-- Opening Marker --

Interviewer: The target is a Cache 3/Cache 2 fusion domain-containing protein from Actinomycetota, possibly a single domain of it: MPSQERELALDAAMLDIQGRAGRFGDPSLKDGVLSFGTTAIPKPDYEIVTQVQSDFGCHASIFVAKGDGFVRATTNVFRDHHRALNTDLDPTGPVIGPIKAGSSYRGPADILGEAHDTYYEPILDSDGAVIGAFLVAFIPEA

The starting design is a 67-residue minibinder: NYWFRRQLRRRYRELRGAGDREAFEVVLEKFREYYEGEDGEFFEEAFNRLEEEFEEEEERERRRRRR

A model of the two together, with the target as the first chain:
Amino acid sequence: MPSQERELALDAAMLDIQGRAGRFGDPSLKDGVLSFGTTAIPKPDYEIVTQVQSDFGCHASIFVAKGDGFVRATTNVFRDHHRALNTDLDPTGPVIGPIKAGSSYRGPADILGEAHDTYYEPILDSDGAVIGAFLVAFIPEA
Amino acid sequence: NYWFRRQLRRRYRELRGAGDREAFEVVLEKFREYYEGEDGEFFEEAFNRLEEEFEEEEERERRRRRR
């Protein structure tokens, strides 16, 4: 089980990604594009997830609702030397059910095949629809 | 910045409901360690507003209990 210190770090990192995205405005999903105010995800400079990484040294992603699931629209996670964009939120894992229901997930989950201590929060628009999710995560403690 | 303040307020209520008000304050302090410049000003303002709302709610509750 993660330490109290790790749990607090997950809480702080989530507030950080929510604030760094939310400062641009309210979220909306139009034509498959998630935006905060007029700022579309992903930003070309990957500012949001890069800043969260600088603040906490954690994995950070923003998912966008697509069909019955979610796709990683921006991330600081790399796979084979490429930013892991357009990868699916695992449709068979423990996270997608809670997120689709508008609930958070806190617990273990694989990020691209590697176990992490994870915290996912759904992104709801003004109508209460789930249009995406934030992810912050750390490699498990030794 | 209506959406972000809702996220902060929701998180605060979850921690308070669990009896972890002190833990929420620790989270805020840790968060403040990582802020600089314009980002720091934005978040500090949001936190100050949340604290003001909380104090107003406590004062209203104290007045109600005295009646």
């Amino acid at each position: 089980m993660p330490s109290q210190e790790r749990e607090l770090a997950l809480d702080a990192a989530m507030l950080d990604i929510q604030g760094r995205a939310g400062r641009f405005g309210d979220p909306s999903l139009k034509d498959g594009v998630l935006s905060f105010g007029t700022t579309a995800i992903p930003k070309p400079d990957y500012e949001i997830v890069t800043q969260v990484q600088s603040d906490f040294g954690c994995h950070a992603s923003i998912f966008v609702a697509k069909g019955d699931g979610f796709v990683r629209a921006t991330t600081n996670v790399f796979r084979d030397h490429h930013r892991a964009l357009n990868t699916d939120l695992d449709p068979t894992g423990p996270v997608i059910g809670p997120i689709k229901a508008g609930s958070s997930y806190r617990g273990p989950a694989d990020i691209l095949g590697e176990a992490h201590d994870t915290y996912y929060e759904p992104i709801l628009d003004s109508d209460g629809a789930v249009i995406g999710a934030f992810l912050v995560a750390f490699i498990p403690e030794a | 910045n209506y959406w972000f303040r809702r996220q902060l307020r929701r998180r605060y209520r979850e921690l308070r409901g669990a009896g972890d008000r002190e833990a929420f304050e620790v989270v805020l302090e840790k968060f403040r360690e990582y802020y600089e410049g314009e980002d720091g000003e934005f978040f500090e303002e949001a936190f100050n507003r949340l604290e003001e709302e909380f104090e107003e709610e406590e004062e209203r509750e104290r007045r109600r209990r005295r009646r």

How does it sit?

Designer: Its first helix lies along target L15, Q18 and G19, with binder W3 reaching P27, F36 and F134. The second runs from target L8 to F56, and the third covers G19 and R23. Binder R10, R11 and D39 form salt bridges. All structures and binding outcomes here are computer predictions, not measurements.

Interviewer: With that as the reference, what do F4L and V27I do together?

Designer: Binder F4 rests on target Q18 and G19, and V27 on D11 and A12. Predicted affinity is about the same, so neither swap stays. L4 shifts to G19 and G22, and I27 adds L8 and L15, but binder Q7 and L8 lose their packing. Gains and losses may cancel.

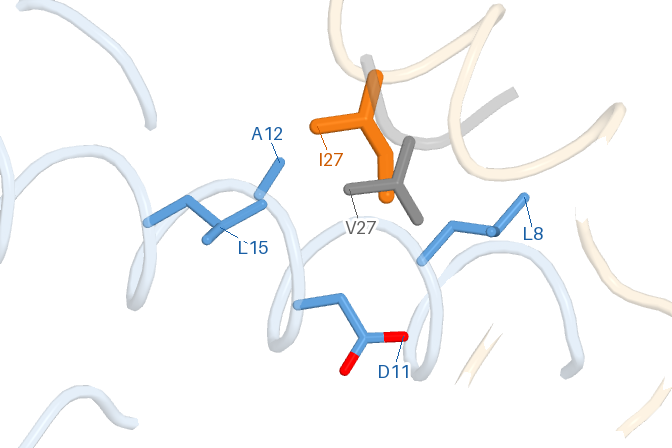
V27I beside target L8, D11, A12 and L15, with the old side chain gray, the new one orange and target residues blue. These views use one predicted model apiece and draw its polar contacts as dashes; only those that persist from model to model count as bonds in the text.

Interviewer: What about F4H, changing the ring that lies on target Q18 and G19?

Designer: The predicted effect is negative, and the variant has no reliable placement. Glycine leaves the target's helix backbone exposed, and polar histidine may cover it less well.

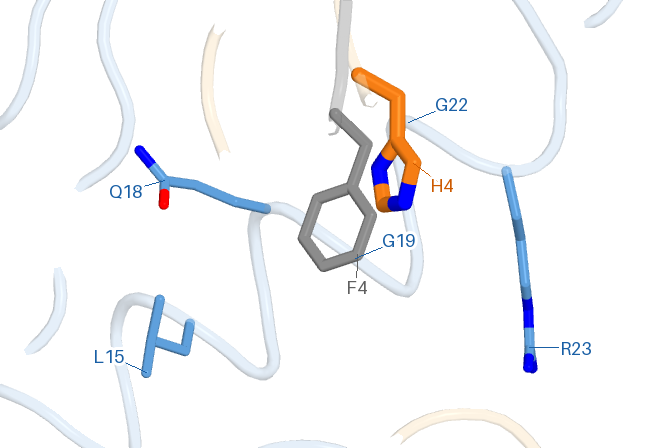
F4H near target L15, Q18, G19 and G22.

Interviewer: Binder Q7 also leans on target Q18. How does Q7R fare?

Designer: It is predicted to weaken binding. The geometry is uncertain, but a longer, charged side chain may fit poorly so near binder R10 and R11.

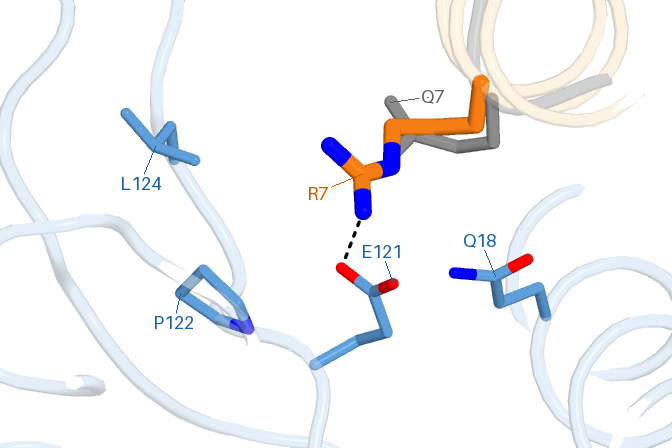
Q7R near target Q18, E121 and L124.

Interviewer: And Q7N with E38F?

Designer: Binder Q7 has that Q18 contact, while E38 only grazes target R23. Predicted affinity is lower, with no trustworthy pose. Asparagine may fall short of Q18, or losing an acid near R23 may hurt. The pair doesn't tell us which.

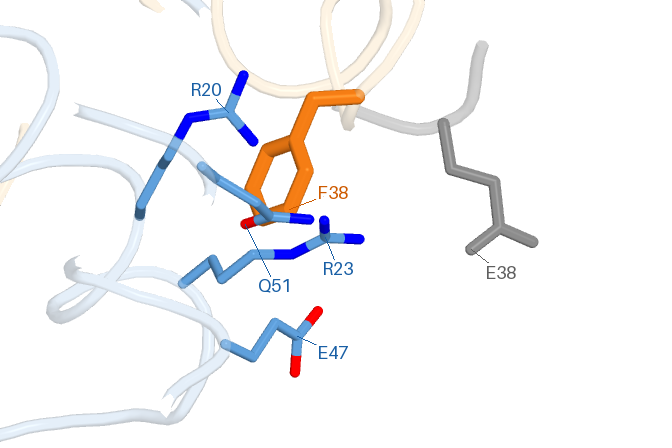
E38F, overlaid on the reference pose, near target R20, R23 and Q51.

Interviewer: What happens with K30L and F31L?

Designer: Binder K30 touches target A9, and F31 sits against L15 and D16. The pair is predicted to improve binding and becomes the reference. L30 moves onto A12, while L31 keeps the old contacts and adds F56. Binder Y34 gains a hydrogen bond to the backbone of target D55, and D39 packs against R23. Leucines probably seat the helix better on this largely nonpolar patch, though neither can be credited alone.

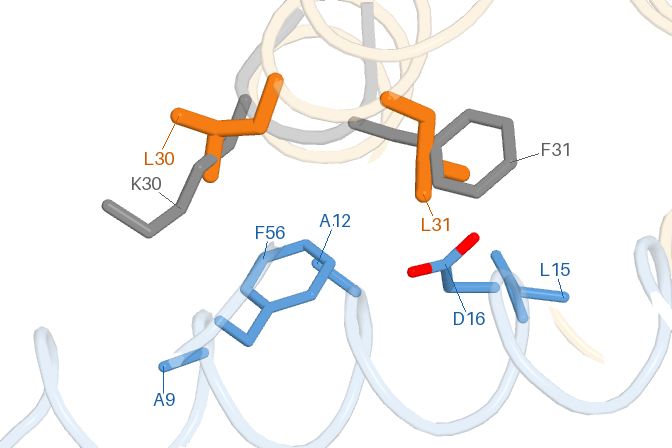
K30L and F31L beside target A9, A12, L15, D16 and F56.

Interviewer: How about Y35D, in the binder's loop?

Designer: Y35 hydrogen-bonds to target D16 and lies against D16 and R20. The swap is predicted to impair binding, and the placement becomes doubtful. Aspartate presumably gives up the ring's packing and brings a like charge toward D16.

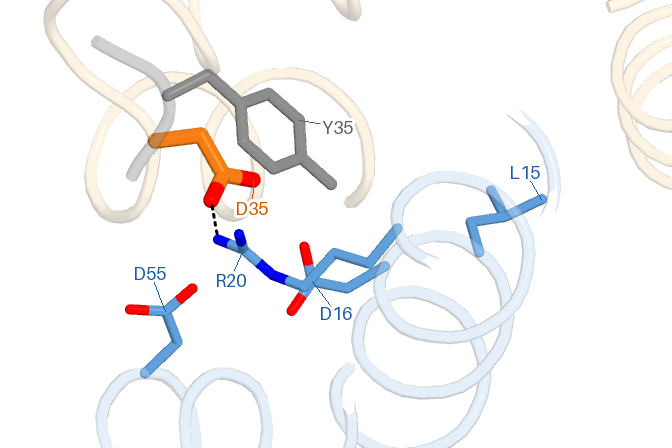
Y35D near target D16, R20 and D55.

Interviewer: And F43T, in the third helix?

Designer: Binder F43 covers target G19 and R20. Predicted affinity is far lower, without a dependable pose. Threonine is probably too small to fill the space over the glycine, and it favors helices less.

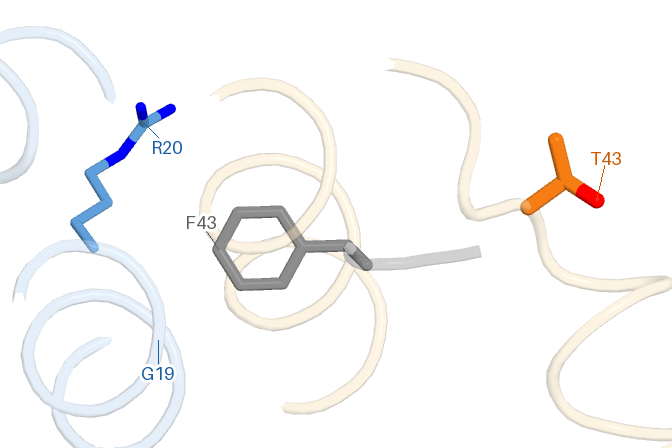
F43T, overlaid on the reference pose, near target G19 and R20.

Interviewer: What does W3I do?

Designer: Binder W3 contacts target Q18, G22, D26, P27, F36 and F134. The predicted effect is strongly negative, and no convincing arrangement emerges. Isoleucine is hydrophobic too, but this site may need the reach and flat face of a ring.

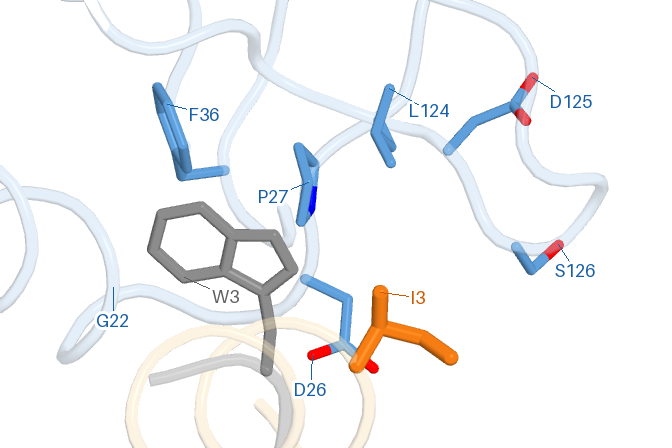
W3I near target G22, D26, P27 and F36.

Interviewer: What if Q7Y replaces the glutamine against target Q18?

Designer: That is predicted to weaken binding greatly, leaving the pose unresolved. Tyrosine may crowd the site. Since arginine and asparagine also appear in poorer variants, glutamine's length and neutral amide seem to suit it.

-- Closing Marker --

What must be returned is the line with "Interviewer: What if" plus every line after it to the end of the entries, exactly as they appear.

▶ _Solution to this exercise_
Interviewer: What if Q7Y replaces the glutamine against target Q18?

Designer: That is predicted to weaken binding greatly, leaving the pose unresolved. Tyrosine may crowd the site. Since arginine and asparagine also appear in poorer variants, glutamine's length and neutral amide seem to suit it.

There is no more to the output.